Top of Material for this exercise

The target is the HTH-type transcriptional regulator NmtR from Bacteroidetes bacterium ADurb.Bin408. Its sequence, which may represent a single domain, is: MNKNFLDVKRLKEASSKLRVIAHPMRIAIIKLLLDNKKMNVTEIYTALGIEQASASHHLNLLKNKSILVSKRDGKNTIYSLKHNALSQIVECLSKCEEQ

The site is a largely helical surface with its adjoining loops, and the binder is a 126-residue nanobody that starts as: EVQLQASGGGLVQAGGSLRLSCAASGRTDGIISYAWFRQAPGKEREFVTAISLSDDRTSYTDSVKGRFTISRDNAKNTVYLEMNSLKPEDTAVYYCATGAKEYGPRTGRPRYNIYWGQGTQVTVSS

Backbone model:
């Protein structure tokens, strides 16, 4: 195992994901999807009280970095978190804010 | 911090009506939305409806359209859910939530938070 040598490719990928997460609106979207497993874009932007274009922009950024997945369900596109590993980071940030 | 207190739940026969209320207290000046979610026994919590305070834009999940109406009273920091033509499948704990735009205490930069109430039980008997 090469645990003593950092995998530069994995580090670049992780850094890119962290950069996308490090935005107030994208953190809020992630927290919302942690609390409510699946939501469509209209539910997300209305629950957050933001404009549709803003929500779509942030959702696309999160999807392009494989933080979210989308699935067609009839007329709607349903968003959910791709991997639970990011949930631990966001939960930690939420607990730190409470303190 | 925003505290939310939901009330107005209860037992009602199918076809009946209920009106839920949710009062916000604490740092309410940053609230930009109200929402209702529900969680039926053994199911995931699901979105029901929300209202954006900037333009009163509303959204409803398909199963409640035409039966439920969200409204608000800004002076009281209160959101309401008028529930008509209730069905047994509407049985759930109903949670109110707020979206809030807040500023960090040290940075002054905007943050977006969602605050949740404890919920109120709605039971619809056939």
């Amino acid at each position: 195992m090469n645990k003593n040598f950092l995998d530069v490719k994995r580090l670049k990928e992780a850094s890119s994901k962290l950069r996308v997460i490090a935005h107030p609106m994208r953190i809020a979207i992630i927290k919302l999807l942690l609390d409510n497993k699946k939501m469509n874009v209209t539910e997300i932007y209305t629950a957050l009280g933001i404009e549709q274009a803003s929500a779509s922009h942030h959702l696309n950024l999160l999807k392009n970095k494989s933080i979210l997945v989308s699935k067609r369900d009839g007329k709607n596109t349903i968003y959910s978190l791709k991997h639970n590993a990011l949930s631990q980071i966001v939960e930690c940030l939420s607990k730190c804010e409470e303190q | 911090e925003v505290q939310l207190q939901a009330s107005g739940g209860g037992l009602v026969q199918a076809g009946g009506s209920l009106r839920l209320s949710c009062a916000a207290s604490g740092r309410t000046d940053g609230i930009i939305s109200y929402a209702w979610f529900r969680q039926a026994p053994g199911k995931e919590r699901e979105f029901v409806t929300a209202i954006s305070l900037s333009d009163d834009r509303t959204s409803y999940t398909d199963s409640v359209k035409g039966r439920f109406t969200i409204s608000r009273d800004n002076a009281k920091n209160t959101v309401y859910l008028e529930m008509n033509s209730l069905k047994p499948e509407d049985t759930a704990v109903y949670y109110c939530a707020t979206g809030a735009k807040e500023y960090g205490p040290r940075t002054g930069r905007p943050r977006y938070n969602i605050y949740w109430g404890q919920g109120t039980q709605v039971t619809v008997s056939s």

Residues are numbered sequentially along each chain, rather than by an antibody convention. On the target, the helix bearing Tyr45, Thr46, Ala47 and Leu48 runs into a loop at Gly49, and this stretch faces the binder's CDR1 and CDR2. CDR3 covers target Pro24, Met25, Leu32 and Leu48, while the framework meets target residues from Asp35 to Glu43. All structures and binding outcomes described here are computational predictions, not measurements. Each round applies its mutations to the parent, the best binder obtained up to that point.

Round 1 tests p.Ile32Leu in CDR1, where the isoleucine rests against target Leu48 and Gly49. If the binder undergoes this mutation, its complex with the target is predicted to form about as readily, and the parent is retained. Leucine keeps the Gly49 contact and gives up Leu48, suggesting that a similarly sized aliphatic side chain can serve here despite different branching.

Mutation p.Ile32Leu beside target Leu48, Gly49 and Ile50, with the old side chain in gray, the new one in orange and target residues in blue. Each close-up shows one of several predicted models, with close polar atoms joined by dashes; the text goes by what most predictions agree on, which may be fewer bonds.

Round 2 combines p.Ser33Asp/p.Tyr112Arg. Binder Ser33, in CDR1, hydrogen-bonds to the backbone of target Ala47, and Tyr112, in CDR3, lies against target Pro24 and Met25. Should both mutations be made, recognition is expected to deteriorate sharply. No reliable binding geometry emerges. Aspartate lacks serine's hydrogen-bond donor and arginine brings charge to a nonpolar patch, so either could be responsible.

Bottom of Material for this exercise

Please return exactly the lines from the one containing "Mutation p.Ile32Leu beside" through the end of the entries above, adding no other line.

Mutation p.Ile32Leu beside target Leu48, Gly49 and Ile50, with the old side chain in gray, the new one in orange and target residues in blue. Each close-up shows one of several predicted models, with close polar atoms joined by dashes; the text goes by what most predictions agree on, which may be fewer bonds.

Round 2 combines p.Ser33Asp/p.Tyr112Arg. Binder Ser33, in CDR1, hydrogen-bonds to the backbone of target Ala47, and Tyr112, in CDR3, lies against target Pro24 and Met25. Should both mutations be made, recognition is expected to deteriorate sharply. No reliable binding geometry emerges. Aspartate lacks serine's hydrogen-bond donor and arginine brings charge to a nonpolar patch, so either could be responsible.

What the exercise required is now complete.